Social expectation & emotional labour
There’s also the element of emotional labour: you’re expected to accommodate the family’s needs out of goodwill and shared living. Family scenarios often blur lines between “helping” and “taking on duty.” The fact you were asked without discussion of how it affects you means you weren’t looped into the decision‐making. That’s tricky.
Also, you’re paying half market rent, doing housework—so you’re already contributing. It’s reasonable that you draw a line at a large daily commitment—especially one outside your job/contract.

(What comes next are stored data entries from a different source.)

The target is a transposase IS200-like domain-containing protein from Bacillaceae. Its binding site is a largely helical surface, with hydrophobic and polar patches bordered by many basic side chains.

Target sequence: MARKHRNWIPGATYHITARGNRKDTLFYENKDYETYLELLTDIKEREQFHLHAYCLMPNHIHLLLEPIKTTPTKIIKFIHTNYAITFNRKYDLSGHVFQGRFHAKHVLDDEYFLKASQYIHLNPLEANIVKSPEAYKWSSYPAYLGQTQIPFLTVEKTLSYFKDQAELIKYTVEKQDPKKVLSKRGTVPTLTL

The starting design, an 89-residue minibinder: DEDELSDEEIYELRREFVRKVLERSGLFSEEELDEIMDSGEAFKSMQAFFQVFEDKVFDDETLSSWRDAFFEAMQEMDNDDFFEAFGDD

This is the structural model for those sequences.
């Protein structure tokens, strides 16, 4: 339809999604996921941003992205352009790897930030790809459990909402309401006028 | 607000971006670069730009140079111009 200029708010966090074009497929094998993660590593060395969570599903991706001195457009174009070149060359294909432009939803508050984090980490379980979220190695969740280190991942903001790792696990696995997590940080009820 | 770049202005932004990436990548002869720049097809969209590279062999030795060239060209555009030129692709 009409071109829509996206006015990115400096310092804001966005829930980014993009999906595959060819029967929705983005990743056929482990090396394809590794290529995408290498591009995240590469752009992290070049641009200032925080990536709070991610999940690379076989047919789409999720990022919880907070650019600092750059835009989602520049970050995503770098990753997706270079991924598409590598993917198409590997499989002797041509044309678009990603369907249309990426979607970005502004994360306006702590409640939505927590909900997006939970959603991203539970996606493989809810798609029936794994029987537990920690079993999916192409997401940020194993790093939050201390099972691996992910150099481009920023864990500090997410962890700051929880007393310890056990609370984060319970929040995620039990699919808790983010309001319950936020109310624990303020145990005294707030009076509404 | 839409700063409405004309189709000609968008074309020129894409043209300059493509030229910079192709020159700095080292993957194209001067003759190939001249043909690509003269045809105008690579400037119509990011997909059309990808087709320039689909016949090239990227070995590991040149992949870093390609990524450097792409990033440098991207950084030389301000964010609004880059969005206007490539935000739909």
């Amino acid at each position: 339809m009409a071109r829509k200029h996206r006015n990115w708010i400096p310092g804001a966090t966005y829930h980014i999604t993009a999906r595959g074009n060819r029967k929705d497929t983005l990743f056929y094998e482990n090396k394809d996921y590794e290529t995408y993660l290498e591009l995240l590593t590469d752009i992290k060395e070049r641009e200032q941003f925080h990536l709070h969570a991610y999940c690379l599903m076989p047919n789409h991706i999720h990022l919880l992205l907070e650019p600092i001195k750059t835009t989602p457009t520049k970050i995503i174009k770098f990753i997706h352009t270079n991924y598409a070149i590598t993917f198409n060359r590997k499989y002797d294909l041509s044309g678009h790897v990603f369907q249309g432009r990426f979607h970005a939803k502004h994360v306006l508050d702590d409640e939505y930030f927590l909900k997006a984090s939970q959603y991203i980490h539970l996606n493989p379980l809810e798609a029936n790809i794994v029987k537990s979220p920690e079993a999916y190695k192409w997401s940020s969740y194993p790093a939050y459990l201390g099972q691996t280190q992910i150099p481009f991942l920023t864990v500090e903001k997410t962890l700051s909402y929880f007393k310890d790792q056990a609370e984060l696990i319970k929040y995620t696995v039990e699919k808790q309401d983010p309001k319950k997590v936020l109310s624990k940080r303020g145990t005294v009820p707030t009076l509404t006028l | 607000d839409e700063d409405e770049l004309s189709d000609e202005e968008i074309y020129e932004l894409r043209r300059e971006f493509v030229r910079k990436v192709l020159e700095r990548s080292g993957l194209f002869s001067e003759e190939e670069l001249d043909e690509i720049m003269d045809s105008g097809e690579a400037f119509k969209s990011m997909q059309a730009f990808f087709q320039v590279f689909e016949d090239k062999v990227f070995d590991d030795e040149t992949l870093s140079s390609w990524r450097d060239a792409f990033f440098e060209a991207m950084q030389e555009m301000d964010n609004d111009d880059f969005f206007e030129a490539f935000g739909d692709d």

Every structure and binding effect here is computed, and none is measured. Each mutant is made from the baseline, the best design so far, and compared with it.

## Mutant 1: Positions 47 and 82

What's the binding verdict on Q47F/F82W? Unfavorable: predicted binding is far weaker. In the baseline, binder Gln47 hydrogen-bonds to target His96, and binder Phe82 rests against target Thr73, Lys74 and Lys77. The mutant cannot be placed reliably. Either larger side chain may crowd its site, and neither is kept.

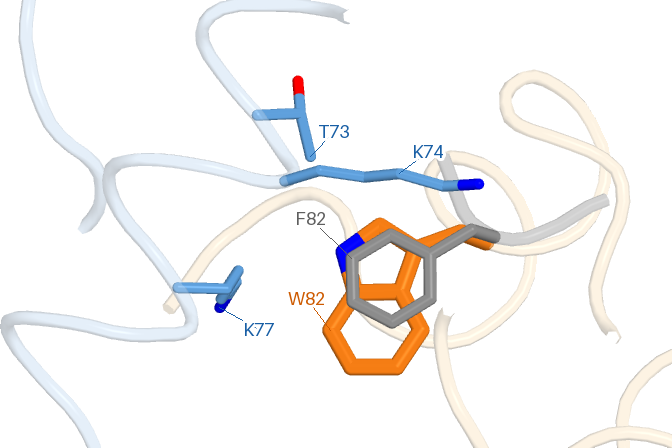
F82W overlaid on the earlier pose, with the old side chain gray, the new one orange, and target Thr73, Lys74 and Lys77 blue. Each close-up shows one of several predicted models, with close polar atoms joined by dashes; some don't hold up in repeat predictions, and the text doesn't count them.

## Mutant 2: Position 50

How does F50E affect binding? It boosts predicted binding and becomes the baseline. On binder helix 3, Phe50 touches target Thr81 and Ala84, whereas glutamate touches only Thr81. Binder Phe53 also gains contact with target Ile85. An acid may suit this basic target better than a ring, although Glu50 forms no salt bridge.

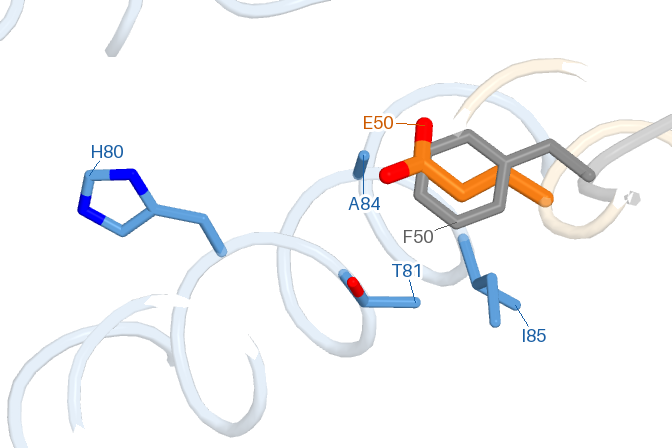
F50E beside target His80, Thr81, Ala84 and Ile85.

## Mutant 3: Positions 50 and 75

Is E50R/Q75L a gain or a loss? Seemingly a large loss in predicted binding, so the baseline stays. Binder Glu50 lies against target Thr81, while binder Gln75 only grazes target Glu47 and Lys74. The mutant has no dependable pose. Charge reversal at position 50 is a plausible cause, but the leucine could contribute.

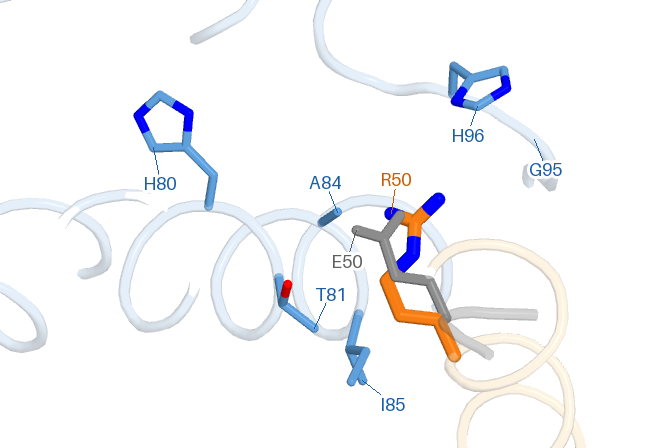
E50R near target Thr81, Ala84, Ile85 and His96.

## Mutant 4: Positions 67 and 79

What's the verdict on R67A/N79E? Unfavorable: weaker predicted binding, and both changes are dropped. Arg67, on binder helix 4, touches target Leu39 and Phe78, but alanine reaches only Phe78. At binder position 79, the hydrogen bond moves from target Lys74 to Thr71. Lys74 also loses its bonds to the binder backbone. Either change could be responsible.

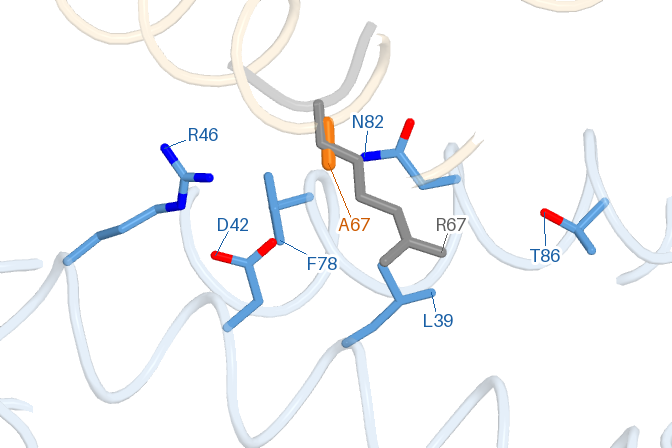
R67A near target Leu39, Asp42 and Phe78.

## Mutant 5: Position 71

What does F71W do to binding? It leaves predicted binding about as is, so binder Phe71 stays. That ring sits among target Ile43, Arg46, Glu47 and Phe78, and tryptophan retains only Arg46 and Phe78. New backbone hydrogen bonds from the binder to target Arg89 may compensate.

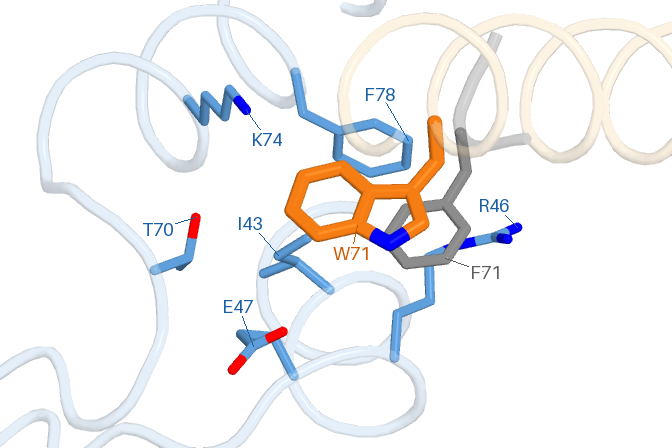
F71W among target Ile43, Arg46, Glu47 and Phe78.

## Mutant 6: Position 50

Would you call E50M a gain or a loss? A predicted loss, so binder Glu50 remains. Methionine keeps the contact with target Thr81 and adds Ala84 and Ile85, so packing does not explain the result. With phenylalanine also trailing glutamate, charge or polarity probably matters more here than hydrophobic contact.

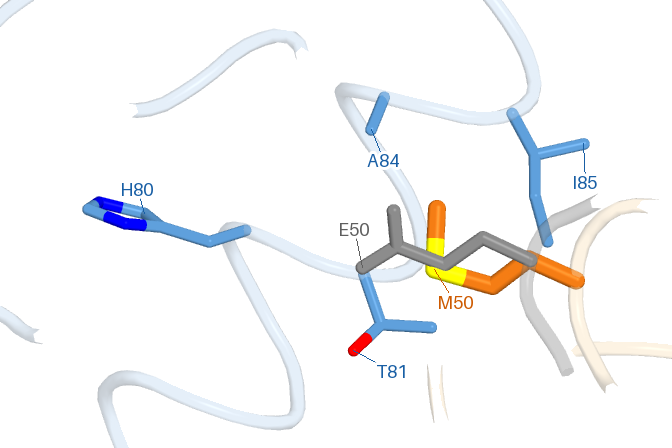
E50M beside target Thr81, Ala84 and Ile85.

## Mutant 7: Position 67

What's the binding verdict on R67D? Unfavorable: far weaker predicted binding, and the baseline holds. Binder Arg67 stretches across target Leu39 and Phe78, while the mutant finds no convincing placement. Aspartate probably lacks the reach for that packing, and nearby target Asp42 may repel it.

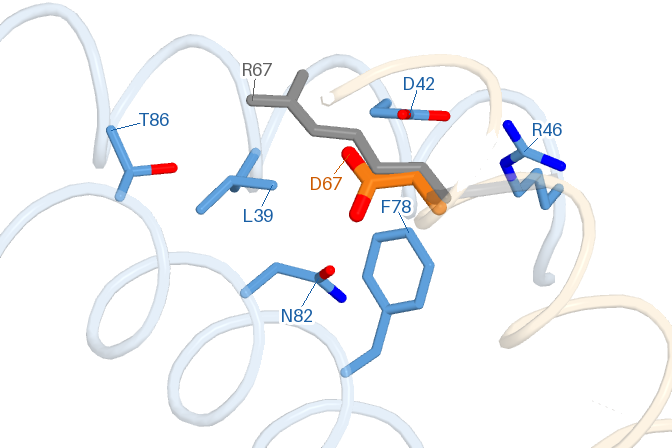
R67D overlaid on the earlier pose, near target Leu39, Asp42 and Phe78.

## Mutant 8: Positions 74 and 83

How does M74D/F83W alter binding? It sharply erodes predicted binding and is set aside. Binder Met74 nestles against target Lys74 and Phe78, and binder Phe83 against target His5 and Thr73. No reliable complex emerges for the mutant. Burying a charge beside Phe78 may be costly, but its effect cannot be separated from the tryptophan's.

Compromise possible & future steps
You could offer some help: perhaps on days you’re not working early or night shifts, you might assist. But free commitment every day is too much. You could say: “I can drop her X days a week when I’m free, but on other days you’ll walk or arrange something else.” That shows willingness but keeps boundaries. Rose might be more receptive.
Also propose alternate solutions: maybe neighbour one day a week, car‐pooling with another parent, or splitting walk vs. drive. That alleviates the burden and shares responsibility.

Final assessment
Given all this, you’re not the A‑hole. You set a reasonable boundary, explained your reasons, suggested a viable alternative, and you’re not refusing all help. The expectation placed on you by your brother/SIL seems disproportionate given your situation. They might feel urgency, but that doesn’t make your refusal wrong.
They might view you as “selfish” because their perspective is “we need help” but from your vantage point you’re juggling job, living at home, chores. Your decision is fair.
People who read this particular story said the aunt cannot be blamed for refusing to help with her niece









So to answer your question: No, you’re not the asshole. You’re justified in saying you can’t commit to every morning drop‑off given your irregular shifts. You suggested a walk that is practical. The parents have primary responsibility. The family will need to figure out their logistics given the move and schedule clash.
Still, you might soften the tension by: offering help when you can, communicating clearly your limitations, and suggesting alternate solutions. That might preserve the relationship and ease their stress without you sacrificing your own workload or boundaries.